A muscle in his jaw twitched. He pulled a cigarette butt from his pocket and lit it. “Yeah,” he said, blowing a stream of smoke into the air, “I’m used to it.”





People discussed the war and how the Germans might save us. For once, the bald man said nothing. I wondered if what he said about Hitler was true. Could we be trading Stalin’s sickle for something worse? No one seemed to think so. Papa would know. He always knew those sorts of things, but he never discussed them with me. He discussed them with Mother. Sometimes at night I’d hear whispers and murmurs from their room. I knew that meant they were talking about the Soviets.

I thought about Papa. Did he know about the war? Did he know we all had lice? Did he know we were huddled together with a dead baby?
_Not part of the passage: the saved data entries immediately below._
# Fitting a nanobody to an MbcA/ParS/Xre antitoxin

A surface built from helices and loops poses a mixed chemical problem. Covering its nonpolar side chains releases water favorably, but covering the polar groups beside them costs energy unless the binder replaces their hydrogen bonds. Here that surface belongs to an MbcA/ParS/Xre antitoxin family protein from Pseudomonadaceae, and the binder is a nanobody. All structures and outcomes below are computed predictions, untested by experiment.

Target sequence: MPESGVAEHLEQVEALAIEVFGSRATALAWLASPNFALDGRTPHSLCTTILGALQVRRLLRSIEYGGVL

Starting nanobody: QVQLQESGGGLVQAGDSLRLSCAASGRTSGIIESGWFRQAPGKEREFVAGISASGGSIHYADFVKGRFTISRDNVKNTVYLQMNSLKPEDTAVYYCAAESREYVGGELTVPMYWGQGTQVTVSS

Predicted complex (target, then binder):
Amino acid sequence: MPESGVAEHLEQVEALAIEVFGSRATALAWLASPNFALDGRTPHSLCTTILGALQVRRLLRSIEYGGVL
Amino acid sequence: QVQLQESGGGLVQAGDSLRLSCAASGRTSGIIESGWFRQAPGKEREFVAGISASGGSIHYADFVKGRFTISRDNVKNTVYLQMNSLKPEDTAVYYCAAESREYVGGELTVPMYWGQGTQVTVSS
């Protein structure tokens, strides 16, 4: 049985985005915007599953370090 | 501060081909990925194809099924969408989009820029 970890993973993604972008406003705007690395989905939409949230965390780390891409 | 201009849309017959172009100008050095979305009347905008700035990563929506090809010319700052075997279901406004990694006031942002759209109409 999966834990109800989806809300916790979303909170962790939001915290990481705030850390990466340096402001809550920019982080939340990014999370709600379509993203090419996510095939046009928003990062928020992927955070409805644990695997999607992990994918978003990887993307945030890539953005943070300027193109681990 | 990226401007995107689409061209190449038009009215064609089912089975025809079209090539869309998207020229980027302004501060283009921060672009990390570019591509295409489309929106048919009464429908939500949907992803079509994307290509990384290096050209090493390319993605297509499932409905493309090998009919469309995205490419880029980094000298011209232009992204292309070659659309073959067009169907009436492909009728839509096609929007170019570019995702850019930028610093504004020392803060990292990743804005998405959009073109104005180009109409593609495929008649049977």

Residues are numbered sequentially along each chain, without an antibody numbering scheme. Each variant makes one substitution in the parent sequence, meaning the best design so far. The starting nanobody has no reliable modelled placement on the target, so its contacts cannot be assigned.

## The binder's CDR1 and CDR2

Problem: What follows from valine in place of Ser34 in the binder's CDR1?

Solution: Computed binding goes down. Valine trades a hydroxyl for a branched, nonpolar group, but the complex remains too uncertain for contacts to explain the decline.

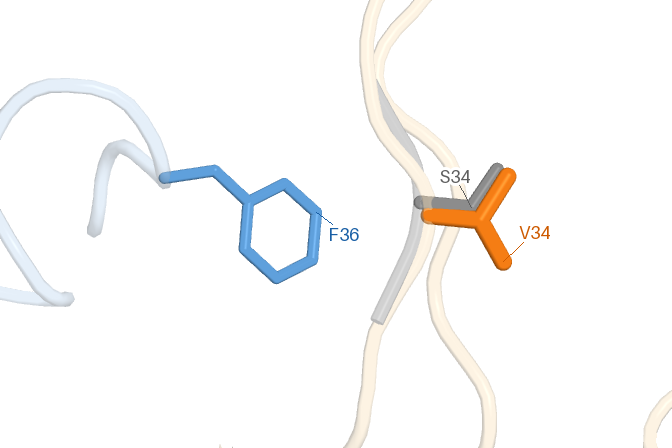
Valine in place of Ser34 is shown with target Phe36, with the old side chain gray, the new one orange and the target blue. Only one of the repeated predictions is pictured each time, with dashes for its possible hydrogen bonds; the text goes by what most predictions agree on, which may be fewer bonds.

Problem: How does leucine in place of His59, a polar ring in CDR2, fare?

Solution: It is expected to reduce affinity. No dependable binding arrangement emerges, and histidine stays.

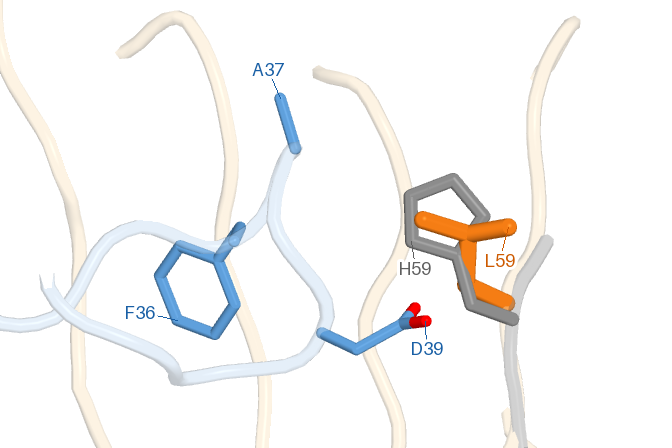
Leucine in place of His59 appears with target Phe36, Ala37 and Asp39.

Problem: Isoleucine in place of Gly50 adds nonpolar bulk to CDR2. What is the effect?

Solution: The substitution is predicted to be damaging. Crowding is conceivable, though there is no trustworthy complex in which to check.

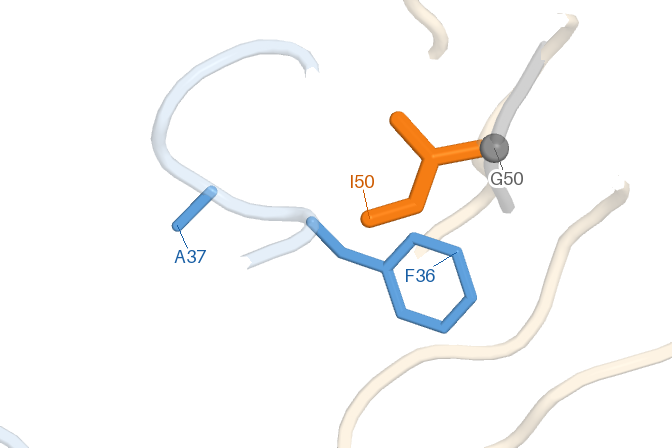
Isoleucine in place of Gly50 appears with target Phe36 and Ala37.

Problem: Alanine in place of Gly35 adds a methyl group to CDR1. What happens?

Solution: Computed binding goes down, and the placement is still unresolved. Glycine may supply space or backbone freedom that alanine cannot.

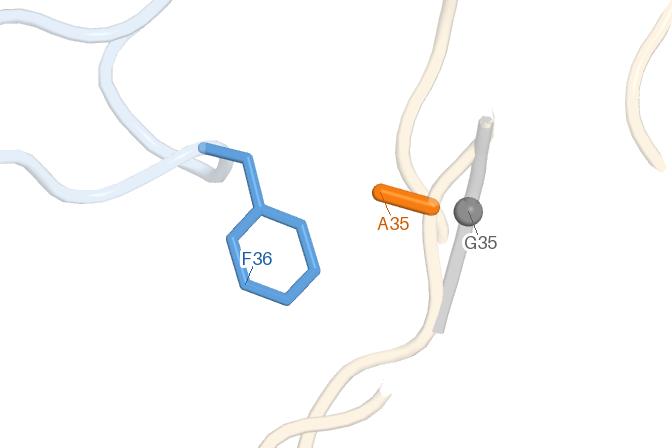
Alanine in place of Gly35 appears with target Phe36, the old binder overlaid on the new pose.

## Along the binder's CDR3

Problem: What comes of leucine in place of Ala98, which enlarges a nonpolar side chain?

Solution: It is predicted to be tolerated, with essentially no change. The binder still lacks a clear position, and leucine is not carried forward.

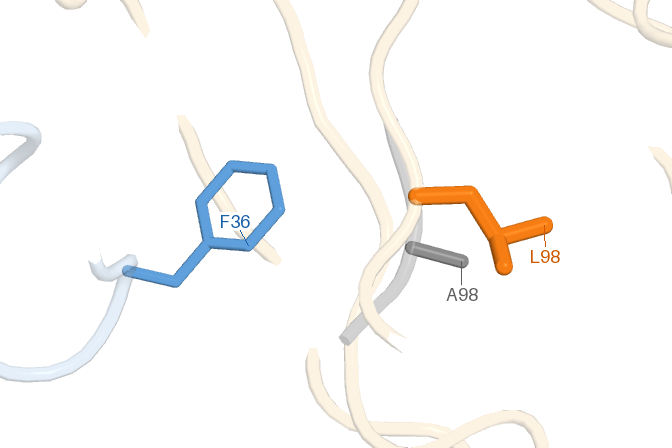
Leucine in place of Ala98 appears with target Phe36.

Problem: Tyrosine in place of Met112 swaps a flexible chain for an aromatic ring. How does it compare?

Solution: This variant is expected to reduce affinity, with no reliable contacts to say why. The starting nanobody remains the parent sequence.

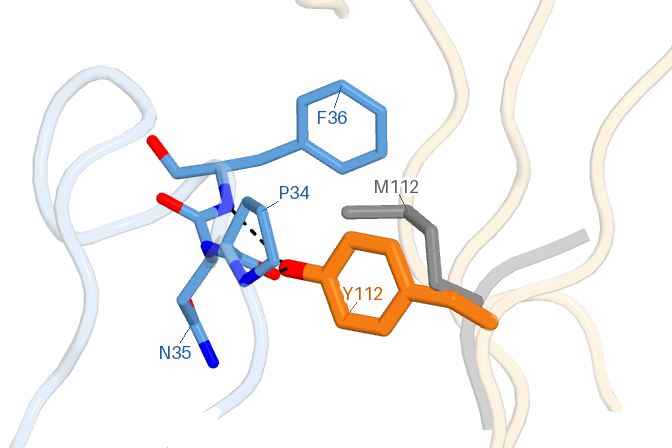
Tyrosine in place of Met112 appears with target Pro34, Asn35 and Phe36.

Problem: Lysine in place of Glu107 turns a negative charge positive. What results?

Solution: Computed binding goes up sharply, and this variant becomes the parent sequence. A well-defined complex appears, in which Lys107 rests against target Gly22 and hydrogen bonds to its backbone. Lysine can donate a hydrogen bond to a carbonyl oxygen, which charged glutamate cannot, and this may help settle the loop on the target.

Did he know how much I missed him? I clutched the handkerchief in my pocket, thinking of Papa’s smiling face.

“Hold still!” I complained.

“I had an itch,” said my father, grinning.

“You did not, you’re just trying to make this difficult,” I teased, trying to capture his bright blue eyes.

“I’m testing you. Real artists must be able to capture the moment,” he said.

“But if you don’t hold still, your eyes will be crooked,” I said, shading in the side of his face with my pencil.

“They’re crooked anyway,” he said, crossing his eyes. I laughed.

“What do you hear from your cousin Joana?” he asked.

“Nothing lately. I sent her a drawing of that cottage in Nida she liked last summer. I didn’t even get a note back from her. Mother said she received it but is busy with her studies.”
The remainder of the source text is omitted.